By employing an air water interface it is possible to demonstrate molecular level action through application of a macroscale force, in this case for the capture and release of fluorescent guest molecules. As is shown below, macroscale manipulation of a molecular monolayer at an air-water interface can be used to capture guest molecules in the water subphase since the molecular conformation is coupled with monolayer compression (and expansion – i.e. it is a reversible process).

A researcher prepares a Langmuir-Blodgett film using a Langmuir trough. Macroscale compression/expansion of the monolayer leads respectively to reversible capture and release of molecules in the subphase yielding an on/off response of fluorescence emission.

Chiral Resolution by Applying Macroscale Force

Langmuir-Blodgett monolayer of a cholesterol-substituted cyclen exhibits
enantioselectivity of guest binding depending on the applied surface pressure.

Chirality of amino acids can be differentiated using force applied to monolayer films of a cholesterol-substituted cyclen derivative.

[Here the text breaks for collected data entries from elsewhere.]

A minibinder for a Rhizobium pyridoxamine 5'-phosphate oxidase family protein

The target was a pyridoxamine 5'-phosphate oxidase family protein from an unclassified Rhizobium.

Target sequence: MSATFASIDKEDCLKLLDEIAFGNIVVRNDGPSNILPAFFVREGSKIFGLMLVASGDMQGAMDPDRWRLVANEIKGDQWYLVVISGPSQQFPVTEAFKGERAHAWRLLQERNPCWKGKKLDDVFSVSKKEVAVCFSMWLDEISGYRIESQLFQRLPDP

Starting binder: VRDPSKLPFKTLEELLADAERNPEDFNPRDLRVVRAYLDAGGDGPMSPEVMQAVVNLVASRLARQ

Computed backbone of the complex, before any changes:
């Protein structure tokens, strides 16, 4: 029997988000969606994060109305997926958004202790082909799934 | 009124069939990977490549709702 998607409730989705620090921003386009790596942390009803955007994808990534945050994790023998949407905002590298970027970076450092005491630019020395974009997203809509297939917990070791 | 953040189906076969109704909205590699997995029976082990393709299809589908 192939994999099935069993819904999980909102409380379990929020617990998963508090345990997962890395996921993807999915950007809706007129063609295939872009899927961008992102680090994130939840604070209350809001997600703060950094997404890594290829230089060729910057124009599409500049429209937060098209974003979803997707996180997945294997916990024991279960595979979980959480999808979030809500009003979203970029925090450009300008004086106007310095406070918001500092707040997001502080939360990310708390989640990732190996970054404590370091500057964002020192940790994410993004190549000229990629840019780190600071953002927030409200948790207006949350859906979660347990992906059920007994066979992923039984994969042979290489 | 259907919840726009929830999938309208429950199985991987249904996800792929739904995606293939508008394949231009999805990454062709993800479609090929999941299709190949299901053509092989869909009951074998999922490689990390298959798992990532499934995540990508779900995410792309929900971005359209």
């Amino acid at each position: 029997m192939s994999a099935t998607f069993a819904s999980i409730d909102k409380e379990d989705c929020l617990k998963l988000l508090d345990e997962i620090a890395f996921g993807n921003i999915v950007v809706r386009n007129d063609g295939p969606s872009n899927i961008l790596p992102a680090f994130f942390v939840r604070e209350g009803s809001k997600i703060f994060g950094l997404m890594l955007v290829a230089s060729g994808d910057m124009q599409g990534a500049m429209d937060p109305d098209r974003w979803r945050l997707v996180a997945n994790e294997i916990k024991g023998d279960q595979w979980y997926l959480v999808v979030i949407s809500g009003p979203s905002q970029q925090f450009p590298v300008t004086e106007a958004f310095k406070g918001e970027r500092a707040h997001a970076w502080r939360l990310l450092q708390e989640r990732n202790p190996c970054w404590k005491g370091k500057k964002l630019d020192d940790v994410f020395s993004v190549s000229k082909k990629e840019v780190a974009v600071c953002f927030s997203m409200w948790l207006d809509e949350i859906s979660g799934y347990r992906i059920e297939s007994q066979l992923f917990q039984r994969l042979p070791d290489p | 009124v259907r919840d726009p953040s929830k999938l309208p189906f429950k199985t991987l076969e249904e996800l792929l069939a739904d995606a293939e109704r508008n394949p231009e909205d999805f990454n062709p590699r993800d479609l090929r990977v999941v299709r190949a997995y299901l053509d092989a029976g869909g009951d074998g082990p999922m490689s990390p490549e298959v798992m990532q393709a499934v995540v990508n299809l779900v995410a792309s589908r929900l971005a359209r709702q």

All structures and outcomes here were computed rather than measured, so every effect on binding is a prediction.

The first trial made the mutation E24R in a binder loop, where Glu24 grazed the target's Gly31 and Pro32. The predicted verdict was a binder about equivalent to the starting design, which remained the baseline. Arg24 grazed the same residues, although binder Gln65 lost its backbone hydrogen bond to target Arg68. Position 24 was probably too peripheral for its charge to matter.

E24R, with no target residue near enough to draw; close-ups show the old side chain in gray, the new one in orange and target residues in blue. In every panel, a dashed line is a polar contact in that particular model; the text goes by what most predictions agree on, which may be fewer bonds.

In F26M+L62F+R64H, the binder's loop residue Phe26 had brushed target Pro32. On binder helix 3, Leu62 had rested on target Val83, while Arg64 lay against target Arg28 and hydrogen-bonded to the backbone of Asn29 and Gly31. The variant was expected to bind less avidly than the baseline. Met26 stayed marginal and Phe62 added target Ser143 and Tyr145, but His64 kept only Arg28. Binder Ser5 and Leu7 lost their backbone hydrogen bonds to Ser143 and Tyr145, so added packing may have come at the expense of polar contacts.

By varying the pressure applied to this film, enantioselectivity of guest binding was observed.

Nucleoside Differentiation using a Molecular Machine

Subtle structural differences of nucleoside guests can be detected using a cholesterol-substituted triazacyclononane molecular machine operated at an air-water interface. Thus, the single methyl group difference between uridine and 5-methyluridine can be found by mechanical tuning due to monolayer compression.

Cholesterol-armed-TACN for nucleoside differentiation at the air-water interface.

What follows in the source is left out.